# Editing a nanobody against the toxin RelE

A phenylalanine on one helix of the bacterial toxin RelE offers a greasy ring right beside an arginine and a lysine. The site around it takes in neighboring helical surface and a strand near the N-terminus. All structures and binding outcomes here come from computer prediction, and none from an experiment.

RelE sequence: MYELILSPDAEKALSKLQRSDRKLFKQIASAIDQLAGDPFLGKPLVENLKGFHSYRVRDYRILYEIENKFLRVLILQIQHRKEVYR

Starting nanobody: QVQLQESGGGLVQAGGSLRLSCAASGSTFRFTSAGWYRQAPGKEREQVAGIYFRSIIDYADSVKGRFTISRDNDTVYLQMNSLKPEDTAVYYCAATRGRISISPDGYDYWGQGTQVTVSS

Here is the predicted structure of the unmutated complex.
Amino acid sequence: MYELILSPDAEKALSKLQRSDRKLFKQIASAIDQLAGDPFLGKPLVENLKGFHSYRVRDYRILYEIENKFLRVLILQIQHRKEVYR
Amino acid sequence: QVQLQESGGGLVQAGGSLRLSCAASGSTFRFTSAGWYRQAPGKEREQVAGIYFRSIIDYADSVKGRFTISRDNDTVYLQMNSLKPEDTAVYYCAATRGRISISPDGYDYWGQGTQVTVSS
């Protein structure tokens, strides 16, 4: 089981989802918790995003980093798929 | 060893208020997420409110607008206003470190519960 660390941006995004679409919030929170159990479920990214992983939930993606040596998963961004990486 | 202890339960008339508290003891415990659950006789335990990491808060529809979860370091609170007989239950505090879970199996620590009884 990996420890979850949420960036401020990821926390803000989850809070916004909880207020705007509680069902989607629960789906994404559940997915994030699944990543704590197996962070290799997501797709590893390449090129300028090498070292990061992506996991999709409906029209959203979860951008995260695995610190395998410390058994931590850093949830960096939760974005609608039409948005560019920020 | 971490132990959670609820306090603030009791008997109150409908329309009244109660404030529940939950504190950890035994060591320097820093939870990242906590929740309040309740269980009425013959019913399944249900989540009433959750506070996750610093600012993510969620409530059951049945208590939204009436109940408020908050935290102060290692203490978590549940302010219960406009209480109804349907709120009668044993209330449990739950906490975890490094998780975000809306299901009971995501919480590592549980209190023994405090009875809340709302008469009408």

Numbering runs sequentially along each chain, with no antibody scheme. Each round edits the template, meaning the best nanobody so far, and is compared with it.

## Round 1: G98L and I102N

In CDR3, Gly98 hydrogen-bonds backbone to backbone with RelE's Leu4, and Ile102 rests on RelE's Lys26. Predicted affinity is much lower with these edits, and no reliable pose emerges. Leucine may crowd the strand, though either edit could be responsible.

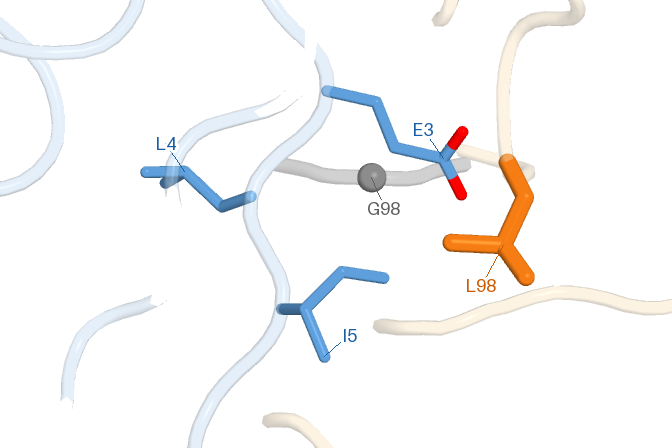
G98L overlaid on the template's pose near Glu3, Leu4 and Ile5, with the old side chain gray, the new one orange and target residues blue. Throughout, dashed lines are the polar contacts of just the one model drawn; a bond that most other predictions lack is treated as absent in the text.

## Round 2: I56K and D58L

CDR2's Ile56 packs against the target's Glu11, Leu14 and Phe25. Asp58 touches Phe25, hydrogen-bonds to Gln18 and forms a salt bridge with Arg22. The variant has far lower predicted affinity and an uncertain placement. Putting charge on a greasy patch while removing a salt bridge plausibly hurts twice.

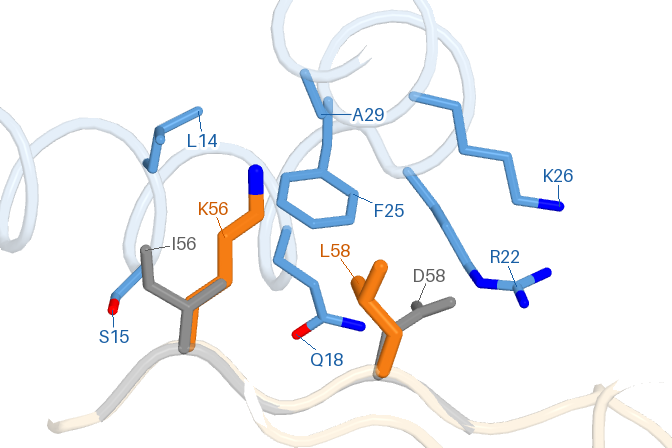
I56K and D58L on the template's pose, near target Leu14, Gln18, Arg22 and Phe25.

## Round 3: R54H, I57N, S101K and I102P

◆ ◆ ◆ ◆ ◆

> _TASK TO CARRY OUT_: Copy every line above exactly; images stay out.

> _SOLVED PROBLEM_:
# Editing a nanobody against the toxin RelE

A phenylalanine on one helix of the bacterial toxin RelE offers a greasy ring right beside an arginine and a lysine. The site around it takes in neighboring helical surface and a strand near the N-terminus. All structures and binding outcomes here come from computer prediction, and none from an experiment.

RelE sequence: MYELILSPDAEKALSKLQRSDRKLFKQIASAIDQLAGDPFLGKPLVENLKGFHSYRVRDYRILYEIENKFLRVLILQIQHRKEVYR

Starting nanobody: QVQLQESGGGLVQAGGSLRLSCAASGSTFRFTSAGWYRQAPGKEREQVAGIYFRSIIDYADSVKGRFTISRDNDTVYLQMNSLKPEDTAVYYCAATRGRISISPDGYDYWGQGTQVTVSS

Here is the predicted structure of the unmutated complex.
Amino acid sequence: MYELILSPDAEKALSKLQRSDRKLFKQIASAIDQLAGDPFLGKPLVENLKGFHSYRVRDYRILYEIENKFLRVLILQIQHRKEVYR
Amino acid sequence: QVQLQESGGGLVQAGGSLRLSCAASGSTFRFTSAGWYRQAPGKEREQVAGIYFRSIIDYADSVKGRFTISRDNDTVYLQMNSLKPEDTAVYYCAATRGRISISPDGYDYWGQGTQVTVSS
């Protein structure tokens, strides 16, 4: 089981989802918790995003980093798929 | 060893208020997420409110607008206003470190519960 660390941006995004679409919030929170159990479920990214992983939930993606040596998963961004990486 | 202890339960008339508290003891415990659950006789335990990491808060529809979860370091609170007989239950505090879970199996620590009884 990996420890979850949420960036401020990821926390803000989850809070916004909880207020705007509680069902989607629960789906994404559940997915994030699944990543704590197996962070290799997501797709590893390449090129300028090498070292990061992506996991999709409906029209959203979860951008995260695995610190395998410390058994931590850093949830960096939760974005609608039409948005560019920020 | 971490132990959670609820306090603030009791008997109150409908329309009244109660404030529940939950504190950890035994060591320097820093939870990242906590929740309040309740269980009425013959019913399944249900989540009433959750506070996750610093600012993510969620409530059951049945208590939204009436109940408020908050935290102060290692203490978590549940302010219960406009209480109804349907709120009668044993209330449990739950906490975890490094998780975000809306299901009971995501919480590592549980209190023994405090009875809340709302008469009408």

Numbering runs sequentially along each chain, with no antibody scheme. Each round edits the template, meaning the best nanobody so far, and is compared with it.

## Round 1: G98L and I102N

In CDR3, Gly98 hydrogen-bonds backbone to backbone with RelE's Leu4, and Ile102 rests on RelE's Lys26. Predicted affinity is much lower with these edits, and no reliable pose emerges. Leucine may crowd the strand, though either edit could be responsible.

G98L overlaid on the template's pose near Glu3, Leu4 and Ile5, with the old side chain gray, the new one orange and target residues blue. Throughout, dashed lines are the polar contacts of just the one model drawn; a bond that most other predictions lack is treated as absent in the text.

## Round 2: I56K and D58L

CDR2's Ile56 packs against the target's Glu11, Leu14 and Phe25. Asp58 touches Phe25, hydrogen-bonds to Gln18 and forms a salt bridge with Arg22. The variant has far lower predicted affinity and an uncertain placement. Putting charge on a greasy patch while removing a salt bridge plausibly hurts twice.

I56K and D58L on the template's pose, near target Leu14, Gln18, Arg22 and Phe25.

## Round 3: R54H, I57N, S101K and I102P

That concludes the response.